Improving quantum walk metrology with split-step quantum walk

TL;DR

This paper demonstrates that split-step quantum walk (SSQW) can significantly enhance quantum metrology, achieving the quantum Cramér-Rao bound in multiparameter estimation without requiring entangled initial states, thanks to its tunable parameters and topological features.

Contribution

It introduces a novel estimation scheme using SSQW that surpasses ordinary quantum walks in precision, leveraging topological properties and parameter tuning without entanglement.

Findings

SSQW can reach the quantum Cramér-Rao bound in multiparameter estimation.

SSQW outperforms ordinary quantum walks in achievable precision.

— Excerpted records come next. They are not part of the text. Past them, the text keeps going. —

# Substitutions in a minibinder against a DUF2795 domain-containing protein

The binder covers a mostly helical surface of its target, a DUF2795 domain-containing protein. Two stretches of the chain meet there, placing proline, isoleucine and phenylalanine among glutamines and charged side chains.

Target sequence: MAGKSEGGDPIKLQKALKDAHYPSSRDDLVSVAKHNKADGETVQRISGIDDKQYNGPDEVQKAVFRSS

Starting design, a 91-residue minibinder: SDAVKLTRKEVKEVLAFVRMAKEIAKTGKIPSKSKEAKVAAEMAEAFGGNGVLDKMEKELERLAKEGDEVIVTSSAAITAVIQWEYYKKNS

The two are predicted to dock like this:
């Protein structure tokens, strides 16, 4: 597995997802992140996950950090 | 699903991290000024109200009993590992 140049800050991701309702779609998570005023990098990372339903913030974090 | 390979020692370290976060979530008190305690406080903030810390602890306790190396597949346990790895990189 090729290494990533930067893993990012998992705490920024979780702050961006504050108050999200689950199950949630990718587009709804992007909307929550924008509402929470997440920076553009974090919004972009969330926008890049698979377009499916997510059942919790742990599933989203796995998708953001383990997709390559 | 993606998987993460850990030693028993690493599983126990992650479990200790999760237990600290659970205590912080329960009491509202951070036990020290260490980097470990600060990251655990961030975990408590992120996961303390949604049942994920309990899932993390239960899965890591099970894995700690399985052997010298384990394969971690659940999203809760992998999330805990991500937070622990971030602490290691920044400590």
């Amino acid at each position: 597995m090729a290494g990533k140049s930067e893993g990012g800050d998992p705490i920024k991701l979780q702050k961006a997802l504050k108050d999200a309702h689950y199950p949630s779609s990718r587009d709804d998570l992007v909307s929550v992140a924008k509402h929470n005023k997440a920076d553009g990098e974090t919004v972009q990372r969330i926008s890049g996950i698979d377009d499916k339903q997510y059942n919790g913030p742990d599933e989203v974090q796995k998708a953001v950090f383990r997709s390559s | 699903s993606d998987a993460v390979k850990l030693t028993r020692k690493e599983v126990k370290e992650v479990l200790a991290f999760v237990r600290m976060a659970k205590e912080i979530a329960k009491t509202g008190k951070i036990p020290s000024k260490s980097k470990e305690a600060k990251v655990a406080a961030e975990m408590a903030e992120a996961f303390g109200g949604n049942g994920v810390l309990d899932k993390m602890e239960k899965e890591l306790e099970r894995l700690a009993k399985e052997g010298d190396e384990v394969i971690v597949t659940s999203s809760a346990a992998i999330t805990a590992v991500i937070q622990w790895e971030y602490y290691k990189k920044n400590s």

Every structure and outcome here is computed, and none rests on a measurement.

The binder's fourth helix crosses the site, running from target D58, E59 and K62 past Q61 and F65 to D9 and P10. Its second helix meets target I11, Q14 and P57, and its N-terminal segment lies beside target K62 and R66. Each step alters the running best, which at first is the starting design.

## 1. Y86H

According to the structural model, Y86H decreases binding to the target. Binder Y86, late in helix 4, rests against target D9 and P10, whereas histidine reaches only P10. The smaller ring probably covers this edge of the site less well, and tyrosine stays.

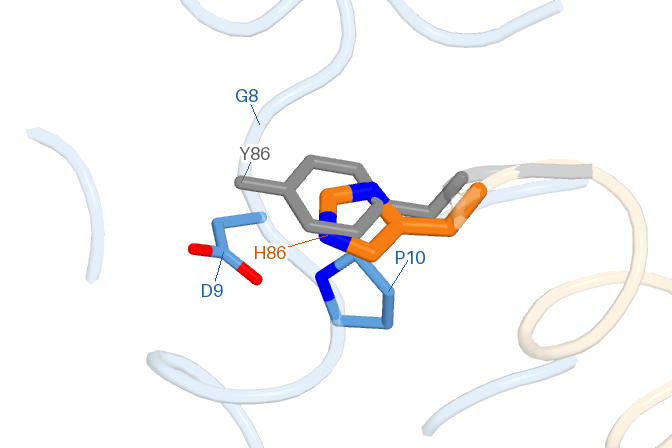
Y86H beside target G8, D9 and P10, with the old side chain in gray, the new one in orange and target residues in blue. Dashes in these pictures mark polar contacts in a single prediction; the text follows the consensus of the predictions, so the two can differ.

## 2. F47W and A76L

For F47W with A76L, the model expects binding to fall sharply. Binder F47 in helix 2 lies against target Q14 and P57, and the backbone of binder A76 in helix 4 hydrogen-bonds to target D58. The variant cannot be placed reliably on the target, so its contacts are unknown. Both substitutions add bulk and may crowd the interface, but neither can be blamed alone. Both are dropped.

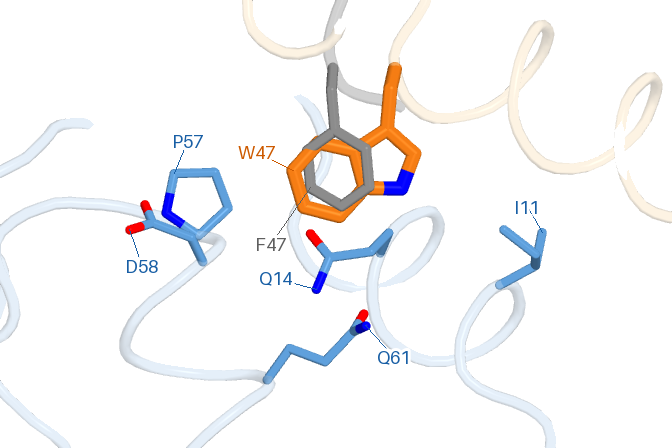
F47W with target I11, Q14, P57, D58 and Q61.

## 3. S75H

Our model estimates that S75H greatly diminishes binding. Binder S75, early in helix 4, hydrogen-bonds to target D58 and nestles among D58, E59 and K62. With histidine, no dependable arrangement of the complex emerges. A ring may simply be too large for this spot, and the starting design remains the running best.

Tuning the extra parameter in SSQW enhances estimation accuracy.

Abstract

A new estimation scheme based on the split-step quantum walk (SSQW) revealed that by just setting a single parameter, SSQW can potentially achieve quantum Crame\'r-Rao bound in multiparameter estimation. This parameter even does not involve the parameterization but the initial state and unlike ordinary Quantum walk (OQW) there is no necessity for an entangled initial states or even a parameter dependent initial state. The rigorous analytic equations derived in this study revealed that SSQW surpasses OQW in achievable precision of multiparameter estimation in almost all possible scenarios. Furthermore, in single parameter estimation, the extra parameter can be used to tune the dynamics of the walk in such a way to enhance the precision of the estimation through maximizing the elements of quantum Fisher information matrix. The results of this study indicate that SSQW can remarkably improve the estimation schemes through its rich topological properties.